Chapter 17: Wild, Wild West

West before Settlement

  • White population

    • increased in new states of Utah, Arizona, NM, and OK

  • Native population:

    • Plains Indians

    • Eastern natives are also here, driven from the East.

    • Spanish influence

The Native Problem

  • Reservation System: places designed for Natives

  • Indian Wars: massacre, breeds, massacre

    • Sand Creek Colorado (U.S military massacres a group of Native Americans)

    • Little Big Horn( send military to SD in search of gold, Shu massacred military)
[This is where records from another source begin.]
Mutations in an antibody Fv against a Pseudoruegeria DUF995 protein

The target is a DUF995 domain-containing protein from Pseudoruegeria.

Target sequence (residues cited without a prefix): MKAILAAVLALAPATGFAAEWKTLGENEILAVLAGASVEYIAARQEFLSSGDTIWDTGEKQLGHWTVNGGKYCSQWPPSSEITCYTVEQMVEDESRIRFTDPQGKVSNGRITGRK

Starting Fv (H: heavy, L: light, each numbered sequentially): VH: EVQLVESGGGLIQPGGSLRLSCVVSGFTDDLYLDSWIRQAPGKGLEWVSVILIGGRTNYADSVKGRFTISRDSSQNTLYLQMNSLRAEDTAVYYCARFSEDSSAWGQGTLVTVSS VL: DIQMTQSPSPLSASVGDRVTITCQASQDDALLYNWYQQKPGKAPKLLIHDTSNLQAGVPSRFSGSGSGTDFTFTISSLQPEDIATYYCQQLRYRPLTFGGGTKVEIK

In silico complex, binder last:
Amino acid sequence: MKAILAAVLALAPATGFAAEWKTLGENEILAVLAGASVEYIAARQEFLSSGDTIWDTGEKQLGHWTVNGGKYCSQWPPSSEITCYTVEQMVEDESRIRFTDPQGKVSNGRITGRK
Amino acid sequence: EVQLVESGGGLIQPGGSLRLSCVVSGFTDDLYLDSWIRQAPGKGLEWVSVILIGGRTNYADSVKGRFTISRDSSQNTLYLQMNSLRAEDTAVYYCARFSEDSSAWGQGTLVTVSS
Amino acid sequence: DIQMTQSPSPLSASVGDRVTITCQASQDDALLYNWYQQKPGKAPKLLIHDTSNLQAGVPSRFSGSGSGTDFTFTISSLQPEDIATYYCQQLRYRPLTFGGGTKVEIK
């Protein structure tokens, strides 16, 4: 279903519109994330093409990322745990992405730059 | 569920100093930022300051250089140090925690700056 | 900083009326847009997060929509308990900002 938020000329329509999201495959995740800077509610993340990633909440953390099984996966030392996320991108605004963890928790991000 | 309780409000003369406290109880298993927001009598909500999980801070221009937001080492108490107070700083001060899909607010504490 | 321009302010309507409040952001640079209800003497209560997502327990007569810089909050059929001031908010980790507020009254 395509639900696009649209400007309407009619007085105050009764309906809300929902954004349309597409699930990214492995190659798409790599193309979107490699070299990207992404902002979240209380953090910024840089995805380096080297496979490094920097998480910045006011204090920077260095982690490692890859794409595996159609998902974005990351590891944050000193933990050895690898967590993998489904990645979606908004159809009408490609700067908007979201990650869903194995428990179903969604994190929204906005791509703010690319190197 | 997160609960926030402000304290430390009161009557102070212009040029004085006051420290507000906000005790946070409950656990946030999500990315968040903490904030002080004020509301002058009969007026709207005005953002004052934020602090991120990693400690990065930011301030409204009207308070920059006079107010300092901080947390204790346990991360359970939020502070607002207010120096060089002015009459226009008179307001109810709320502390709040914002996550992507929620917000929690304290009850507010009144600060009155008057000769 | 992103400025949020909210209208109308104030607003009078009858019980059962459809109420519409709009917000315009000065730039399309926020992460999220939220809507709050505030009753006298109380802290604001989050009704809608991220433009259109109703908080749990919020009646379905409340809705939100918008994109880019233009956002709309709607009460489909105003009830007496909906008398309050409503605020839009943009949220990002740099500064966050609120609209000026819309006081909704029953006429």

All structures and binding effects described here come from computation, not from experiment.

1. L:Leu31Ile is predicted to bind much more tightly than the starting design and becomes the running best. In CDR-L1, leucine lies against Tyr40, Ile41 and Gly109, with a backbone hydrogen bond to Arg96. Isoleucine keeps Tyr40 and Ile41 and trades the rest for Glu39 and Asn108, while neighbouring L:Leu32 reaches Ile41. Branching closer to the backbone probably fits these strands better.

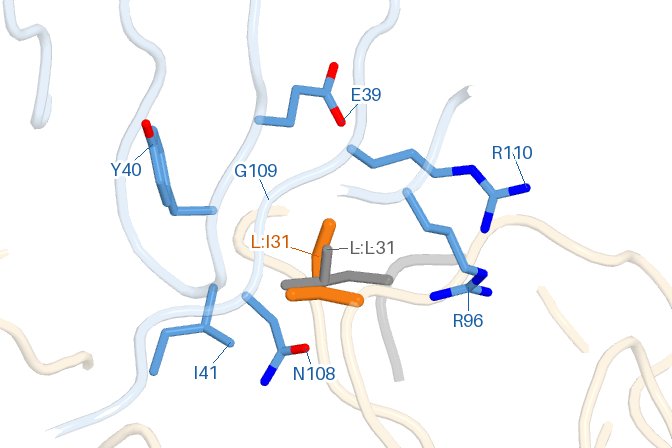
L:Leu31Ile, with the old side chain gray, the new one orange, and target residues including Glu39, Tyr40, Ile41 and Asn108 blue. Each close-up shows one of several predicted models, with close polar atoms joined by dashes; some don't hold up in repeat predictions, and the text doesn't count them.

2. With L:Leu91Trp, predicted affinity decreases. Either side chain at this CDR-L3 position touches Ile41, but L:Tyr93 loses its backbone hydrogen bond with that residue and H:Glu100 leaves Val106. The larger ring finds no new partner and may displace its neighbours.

    • Wounded Knee: natives having revivals, under a flag of truce, American military gun them all down. this is the end of native American defense / wars

  • A Century of Dishonor:

    • Helen Hunt Jackson: author of ^

Attempted Destruction of Native Culture

  • Dawes Severity Act - 1887

    • gives land grants to native Americans, but put them in nuclear families. attempted destruction of Native American tribes

    • We will grant you citizenship, treating them like immigrants.

  • Reasons for downfall: kills off buffalo, 15 million - 5 Thousand buffalo: hunter-gatherer lifestyle revolves around buffalo. Westward expansion and railroads cause the decline to be faster and faster. Disease also serves a major purpose in this downfall. Most native Americans had a gene for alcoholism.

Reasons for Westward Expansion

  • People find gold in the 1850s and 1860s, which brings in a lot of people and businesses in the West. Gold mine towns spring up overnight, little law and orders due to towns popping up so fast.

  • Free Land

    • Homestead Act- 1862

      • 160 Acres:

      • Requirements: create a land that goes thru the land, u have to dig a well

  • Livestock:

    • Effect of Railroads:

    • Cattle drives: taking of crops and things and people westward by means of landstock

    • Effect on American culture: cowboys & cowgirls

    • Downfall

      • Barbed wire: as a means of keeping away cattle from crops (protection), ends cattle drives

The End of Westward Expansion

  • Life west of the 100th Meridian:

    • “dry farming”: farmers forced to dig deep for water

  • The last land grab: the state of Oklahoma. In 1889, with the Dawes Act, they open up Oklahoma,

    • “Sooners”, They came too soon, (people alr were in OK)

  • 1890- end of an era (Westward Expansion)

    • Turner Thesis: the U.S is done, what do they do now?